● ASSIGNED TASK
Every line from the one containing "Phe33→Tyr with target Asn22 and Val26." to the one containing "After Leu103→Ile, does" in the records below, both included, must be set down exactly, and no other line.

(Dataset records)

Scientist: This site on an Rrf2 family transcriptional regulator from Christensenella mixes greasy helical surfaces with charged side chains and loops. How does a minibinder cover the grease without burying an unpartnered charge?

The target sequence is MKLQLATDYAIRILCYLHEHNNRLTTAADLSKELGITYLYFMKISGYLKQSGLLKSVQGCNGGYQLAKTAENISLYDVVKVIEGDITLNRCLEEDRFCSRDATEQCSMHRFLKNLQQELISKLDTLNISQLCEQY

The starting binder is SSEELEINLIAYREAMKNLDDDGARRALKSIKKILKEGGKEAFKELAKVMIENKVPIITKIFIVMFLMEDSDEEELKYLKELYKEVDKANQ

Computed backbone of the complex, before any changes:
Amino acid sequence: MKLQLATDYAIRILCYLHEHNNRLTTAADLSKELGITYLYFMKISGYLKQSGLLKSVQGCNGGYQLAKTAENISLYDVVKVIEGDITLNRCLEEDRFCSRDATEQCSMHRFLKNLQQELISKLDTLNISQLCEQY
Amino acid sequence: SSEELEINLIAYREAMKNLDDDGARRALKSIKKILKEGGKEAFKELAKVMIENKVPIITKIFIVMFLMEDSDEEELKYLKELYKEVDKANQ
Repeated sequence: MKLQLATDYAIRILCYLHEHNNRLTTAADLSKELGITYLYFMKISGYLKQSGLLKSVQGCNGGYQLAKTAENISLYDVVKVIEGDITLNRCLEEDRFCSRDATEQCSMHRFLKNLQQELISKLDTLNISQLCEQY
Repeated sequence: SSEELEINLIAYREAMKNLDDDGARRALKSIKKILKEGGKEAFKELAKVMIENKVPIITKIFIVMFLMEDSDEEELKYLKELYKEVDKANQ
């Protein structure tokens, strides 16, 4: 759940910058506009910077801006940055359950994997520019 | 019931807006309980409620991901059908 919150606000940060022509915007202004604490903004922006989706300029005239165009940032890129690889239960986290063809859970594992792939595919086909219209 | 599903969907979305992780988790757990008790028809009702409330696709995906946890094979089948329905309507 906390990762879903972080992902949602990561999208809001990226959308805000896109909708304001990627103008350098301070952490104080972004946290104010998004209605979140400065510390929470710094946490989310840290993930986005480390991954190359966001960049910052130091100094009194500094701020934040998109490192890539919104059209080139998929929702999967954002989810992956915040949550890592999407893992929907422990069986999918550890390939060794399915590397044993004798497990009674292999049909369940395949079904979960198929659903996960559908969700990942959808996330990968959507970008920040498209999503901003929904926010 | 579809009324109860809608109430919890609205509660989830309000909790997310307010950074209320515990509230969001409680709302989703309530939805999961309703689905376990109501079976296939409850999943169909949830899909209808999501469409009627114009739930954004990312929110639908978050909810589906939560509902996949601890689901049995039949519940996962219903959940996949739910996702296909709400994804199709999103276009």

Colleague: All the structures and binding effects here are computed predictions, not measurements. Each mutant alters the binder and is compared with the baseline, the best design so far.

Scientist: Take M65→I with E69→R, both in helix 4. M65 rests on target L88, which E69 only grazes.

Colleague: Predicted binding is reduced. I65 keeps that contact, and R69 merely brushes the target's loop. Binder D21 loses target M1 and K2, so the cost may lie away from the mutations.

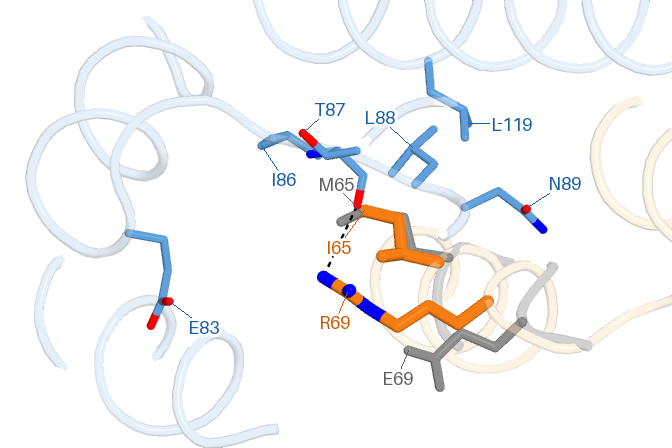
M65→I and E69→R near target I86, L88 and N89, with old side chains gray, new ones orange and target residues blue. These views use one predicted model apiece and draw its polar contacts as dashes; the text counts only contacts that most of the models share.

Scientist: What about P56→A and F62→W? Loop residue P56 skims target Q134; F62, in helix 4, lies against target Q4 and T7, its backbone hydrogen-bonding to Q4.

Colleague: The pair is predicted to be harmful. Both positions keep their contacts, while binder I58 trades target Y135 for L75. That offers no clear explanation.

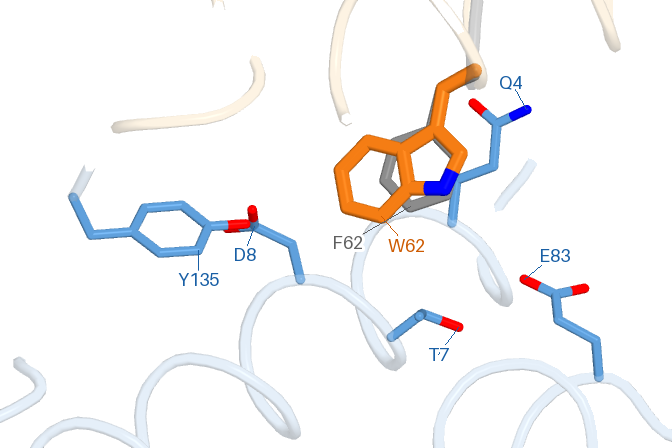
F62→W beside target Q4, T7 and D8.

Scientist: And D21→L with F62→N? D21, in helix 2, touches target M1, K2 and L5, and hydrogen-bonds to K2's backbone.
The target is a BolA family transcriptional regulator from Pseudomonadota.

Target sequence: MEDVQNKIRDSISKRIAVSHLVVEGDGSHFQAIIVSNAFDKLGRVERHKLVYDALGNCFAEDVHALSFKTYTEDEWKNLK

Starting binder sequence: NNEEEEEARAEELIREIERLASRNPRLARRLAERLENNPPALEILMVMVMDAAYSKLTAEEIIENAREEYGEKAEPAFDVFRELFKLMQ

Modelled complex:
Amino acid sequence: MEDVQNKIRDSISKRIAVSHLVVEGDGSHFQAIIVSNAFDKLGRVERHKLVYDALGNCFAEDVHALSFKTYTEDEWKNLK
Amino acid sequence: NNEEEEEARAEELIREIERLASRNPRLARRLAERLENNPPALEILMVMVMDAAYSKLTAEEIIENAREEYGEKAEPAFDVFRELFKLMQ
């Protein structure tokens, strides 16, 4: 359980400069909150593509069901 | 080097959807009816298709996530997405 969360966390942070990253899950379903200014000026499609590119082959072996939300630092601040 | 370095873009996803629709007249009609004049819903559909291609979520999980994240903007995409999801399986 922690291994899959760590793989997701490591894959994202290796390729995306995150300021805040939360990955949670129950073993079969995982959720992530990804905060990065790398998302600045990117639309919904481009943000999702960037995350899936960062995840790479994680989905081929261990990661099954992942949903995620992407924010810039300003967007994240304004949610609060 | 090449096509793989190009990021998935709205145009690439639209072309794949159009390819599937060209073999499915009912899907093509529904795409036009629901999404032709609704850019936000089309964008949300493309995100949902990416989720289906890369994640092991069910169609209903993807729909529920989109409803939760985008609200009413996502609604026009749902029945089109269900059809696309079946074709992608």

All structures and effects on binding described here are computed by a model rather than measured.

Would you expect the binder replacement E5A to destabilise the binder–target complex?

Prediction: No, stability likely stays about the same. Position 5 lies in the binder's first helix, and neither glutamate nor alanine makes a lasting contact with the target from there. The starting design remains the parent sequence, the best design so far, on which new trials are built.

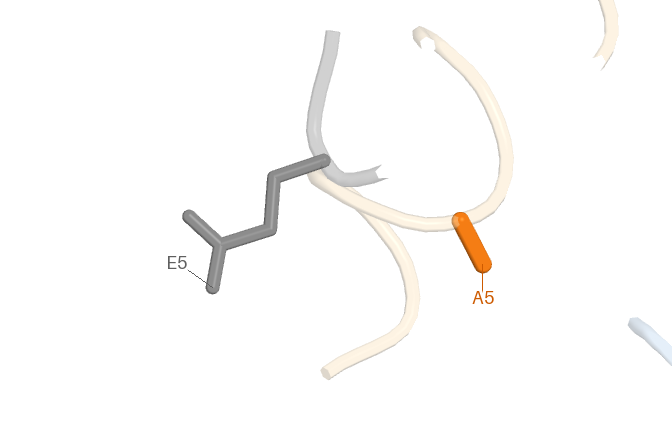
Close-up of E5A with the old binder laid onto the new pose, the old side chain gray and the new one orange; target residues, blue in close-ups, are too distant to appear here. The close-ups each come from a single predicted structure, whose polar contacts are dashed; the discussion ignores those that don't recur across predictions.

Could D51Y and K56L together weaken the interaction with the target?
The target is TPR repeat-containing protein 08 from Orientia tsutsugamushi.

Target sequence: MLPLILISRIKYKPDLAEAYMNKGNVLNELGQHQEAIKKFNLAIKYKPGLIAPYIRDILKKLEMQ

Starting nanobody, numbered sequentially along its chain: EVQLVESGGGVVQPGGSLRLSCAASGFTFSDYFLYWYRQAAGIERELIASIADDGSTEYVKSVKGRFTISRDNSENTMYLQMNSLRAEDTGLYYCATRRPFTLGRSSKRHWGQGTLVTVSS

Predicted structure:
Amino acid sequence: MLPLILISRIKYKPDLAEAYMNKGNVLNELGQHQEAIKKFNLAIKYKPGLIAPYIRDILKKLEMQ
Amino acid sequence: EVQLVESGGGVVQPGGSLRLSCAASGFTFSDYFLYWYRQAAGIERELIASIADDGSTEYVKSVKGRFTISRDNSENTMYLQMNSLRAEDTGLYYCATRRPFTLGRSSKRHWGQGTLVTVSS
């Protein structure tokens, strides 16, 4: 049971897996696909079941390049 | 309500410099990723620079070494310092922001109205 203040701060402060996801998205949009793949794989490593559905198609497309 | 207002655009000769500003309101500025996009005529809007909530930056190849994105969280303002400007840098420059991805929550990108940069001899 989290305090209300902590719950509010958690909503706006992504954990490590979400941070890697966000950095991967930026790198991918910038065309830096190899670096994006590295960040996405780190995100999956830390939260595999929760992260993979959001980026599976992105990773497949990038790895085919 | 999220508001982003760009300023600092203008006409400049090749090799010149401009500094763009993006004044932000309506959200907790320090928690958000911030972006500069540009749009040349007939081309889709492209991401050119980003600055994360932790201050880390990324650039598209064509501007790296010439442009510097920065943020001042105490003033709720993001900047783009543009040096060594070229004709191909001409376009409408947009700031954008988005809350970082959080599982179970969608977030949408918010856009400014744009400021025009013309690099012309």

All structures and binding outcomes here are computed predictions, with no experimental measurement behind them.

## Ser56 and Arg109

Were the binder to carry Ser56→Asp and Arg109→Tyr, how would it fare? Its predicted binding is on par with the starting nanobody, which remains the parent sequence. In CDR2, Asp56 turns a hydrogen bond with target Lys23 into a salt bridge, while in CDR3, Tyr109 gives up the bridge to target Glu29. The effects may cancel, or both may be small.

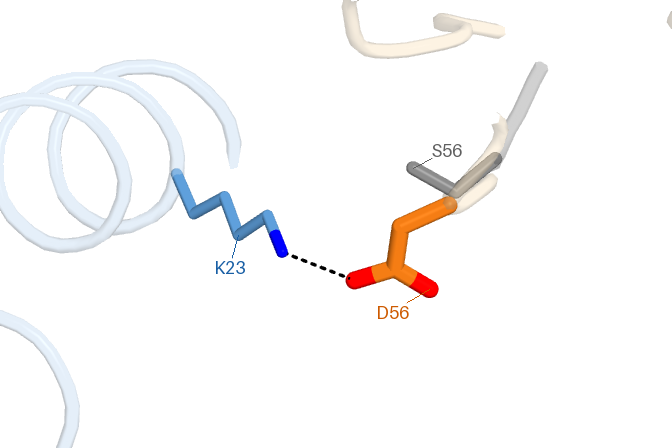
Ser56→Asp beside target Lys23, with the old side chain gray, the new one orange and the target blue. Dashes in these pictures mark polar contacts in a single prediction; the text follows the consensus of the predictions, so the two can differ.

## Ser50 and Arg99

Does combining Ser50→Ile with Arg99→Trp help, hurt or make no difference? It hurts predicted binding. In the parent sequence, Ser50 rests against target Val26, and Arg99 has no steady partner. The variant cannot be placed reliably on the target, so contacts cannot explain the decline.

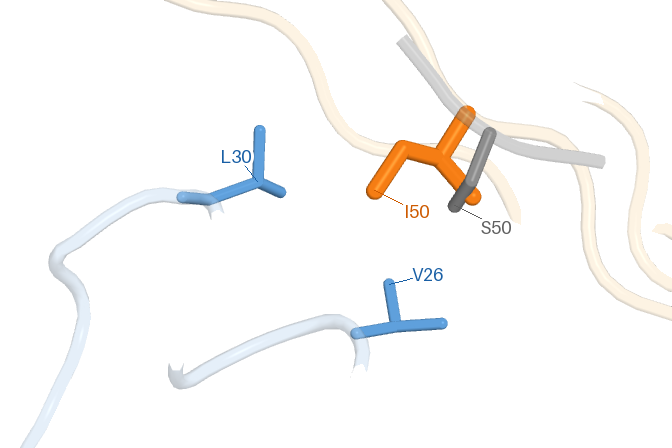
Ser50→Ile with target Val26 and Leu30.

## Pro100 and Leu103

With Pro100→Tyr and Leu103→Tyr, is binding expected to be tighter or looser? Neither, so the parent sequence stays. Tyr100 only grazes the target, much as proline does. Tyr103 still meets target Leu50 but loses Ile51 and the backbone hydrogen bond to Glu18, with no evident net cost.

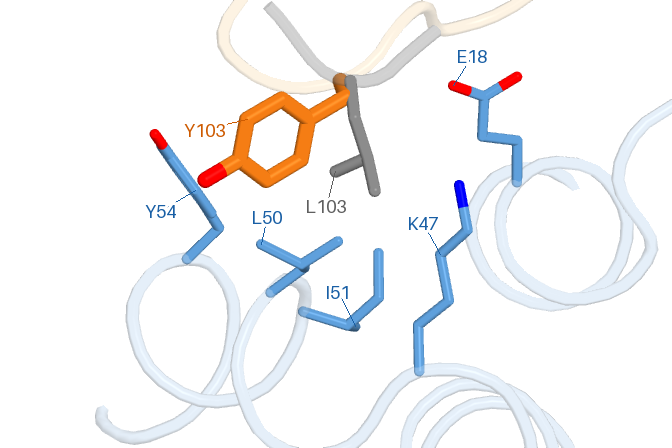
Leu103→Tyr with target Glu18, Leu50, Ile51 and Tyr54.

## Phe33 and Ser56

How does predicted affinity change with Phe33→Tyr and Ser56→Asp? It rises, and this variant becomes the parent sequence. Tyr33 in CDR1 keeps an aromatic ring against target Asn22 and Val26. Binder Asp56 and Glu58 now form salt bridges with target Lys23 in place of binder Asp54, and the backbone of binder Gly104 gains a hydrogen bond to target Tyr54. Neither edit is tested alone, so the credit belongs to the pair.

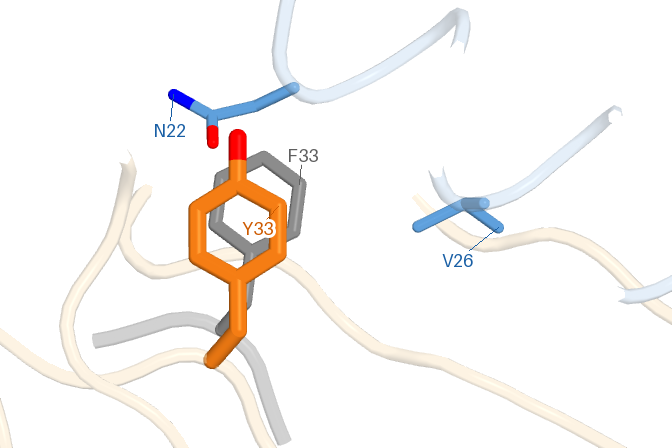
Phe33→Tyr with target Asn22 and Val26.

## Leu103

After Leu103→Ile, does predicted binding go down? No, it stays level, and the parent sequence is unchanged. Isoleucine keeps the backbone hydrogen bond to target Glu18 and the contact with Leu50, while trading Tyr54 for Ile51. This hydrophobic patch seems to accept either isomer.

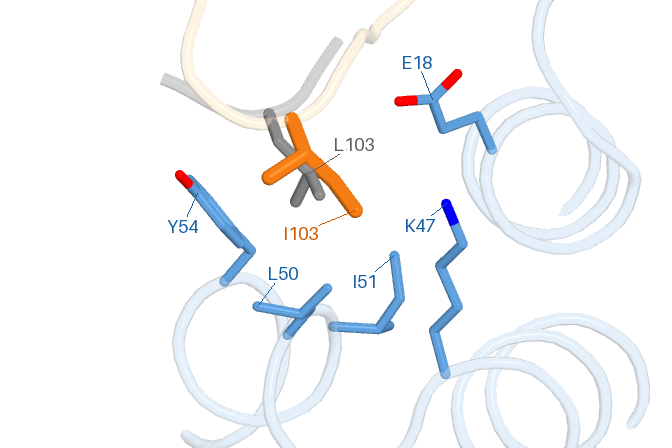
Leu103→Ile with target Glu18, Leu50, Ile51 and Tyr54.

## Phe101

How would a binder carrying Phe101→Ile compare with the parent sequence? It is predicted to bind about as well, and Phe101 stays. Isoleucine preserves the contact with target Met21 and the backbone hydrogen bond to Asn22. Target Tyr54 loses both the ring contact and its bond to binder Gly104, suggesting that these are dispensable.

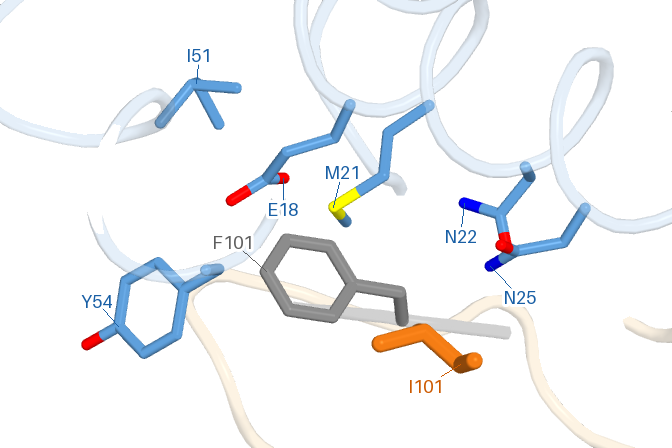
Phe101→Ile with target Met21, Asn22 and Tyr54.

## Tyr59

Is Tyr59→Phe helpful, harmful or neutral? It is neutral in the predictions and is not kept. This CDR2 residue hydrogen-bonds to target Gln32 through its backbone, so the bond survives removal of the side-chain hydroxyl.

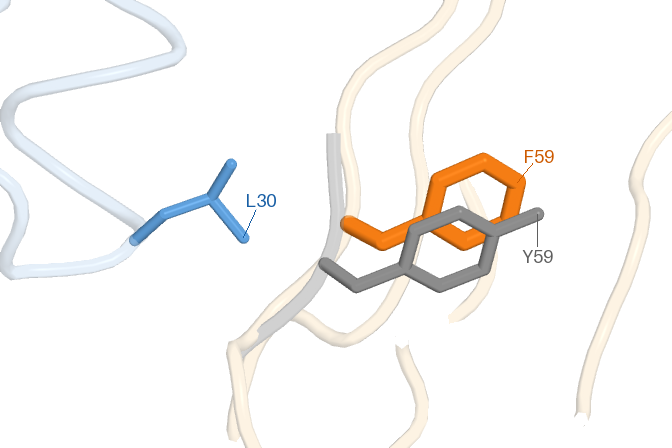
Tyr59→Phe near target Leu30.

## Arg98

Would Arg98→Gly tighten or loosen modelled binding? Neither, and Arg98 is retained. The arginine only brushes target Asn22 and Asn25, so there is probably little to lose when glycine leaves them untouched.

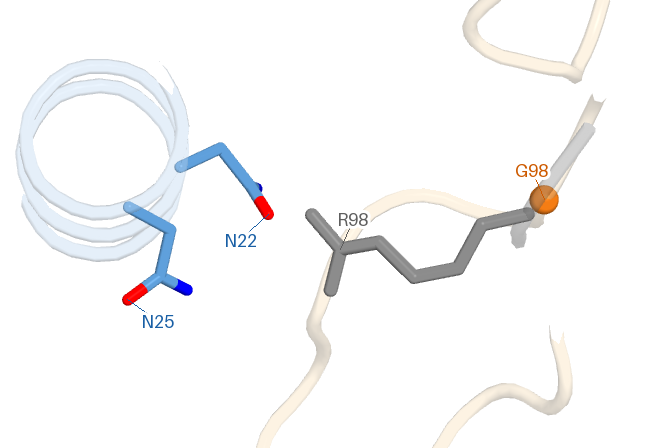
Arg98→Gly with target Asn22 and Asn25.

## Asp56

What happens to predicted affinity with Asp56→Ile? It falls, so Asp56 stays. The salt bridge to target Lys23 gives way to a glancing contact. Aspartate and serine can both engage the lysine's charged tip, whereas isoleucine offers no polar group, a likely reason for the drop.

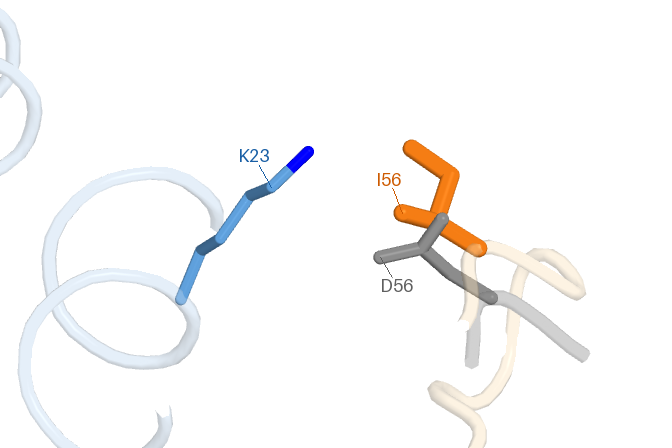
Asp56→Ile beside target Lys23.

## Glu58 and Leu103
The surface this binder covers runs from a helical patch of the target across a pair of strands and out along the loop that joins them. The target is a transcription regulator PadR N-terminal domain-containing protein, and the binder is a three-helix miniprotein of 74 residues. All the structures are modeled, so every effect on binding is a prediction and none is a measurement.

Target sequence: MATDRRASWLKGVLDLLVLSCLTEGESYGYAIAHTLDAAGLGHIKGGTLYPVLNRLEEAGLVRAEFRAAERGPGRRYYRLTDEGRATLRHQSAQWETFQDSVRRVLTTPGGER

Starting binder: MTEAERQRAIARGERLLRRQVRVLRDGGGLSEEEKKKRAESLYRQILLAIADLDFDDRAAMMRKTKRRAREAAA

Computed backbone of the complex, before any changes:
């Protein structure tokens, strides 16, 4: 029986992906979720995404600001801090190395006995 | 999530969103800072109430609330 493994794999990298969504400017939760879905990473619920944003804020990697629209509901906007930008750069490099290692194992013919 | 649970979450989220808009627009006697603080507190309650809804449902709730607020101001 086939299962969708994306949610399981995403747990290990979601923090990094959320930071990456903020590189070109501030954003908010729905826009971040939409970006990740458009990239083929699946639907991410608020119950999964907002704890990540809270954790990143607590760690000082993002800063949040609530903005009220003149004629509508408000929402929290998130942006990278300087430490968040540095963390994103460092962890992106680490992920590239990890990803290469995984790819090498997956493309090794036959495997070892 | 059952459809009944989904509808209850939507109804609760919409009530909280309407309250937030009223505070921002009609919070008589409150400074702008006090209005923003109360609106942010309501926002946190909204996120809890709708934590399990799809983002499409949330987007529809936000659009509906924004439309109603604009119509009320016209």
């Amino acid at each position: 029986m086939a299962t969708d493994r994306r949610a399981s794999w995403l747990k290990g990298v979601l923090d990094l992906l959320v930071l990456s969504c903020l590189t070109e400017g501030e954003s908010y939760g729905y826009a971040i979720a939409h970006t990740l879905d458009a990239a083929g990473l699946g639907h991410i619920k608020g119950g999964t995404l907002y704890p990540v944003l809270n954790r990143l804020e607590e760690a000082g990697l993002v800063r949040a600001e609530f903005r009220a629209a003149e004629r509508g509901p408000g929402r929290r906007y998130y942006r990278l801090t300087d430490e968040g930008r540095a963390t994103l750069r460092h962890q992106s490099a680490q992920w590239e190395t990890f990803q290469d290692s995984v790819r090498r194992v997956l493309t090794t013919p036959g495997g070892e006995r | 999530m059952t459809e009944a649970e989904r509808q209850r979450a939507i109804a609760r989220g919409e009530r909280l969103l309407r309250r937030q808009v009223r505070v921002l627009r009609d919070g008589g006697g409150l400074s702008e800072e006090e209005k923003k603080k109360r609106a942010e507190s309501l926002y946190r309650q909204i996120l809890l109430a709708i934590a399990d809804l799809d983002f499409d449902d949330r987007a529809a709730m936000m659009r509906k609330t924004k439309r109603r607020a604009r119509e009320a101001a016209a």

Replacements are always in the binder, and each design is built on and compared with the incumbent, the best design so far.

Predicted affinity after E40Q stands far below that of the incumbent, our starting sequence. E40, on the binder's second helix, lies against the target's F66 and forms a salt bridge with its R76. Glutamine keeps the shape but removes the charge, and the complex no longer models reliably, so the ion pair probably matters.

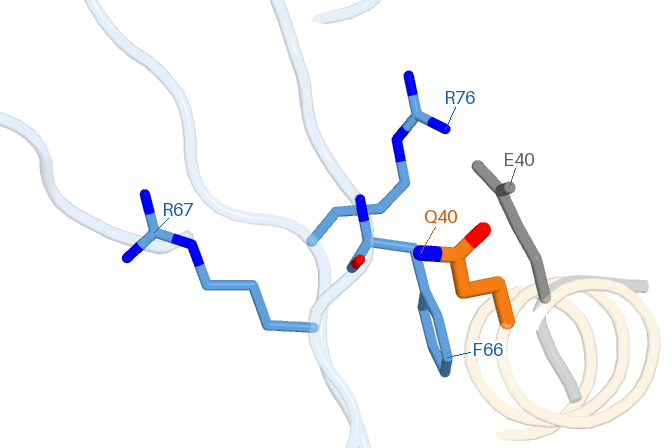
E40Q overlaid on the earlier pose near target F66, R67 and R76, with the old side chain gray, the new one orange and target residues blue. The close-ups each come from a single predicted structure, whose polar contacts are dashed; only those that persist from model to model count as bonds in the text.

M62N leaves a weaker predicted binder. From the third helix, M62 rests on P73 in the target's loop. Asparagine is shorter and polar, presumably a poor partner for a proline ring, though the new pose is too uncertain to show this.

● THE ANSWER
Phe33→Tyr with target Asn22 and Val26.

## Leu103

After Leu103→Ile, does predicted binding go down? No, it stays level, and the parent sequence is unchanged. Isoleucine keeps the backbone hydrogen bond to target Glu18 and the contact with Leu50, while trading Tyr54 for Ile51. This hydrophobic patch seems to accept either isomer.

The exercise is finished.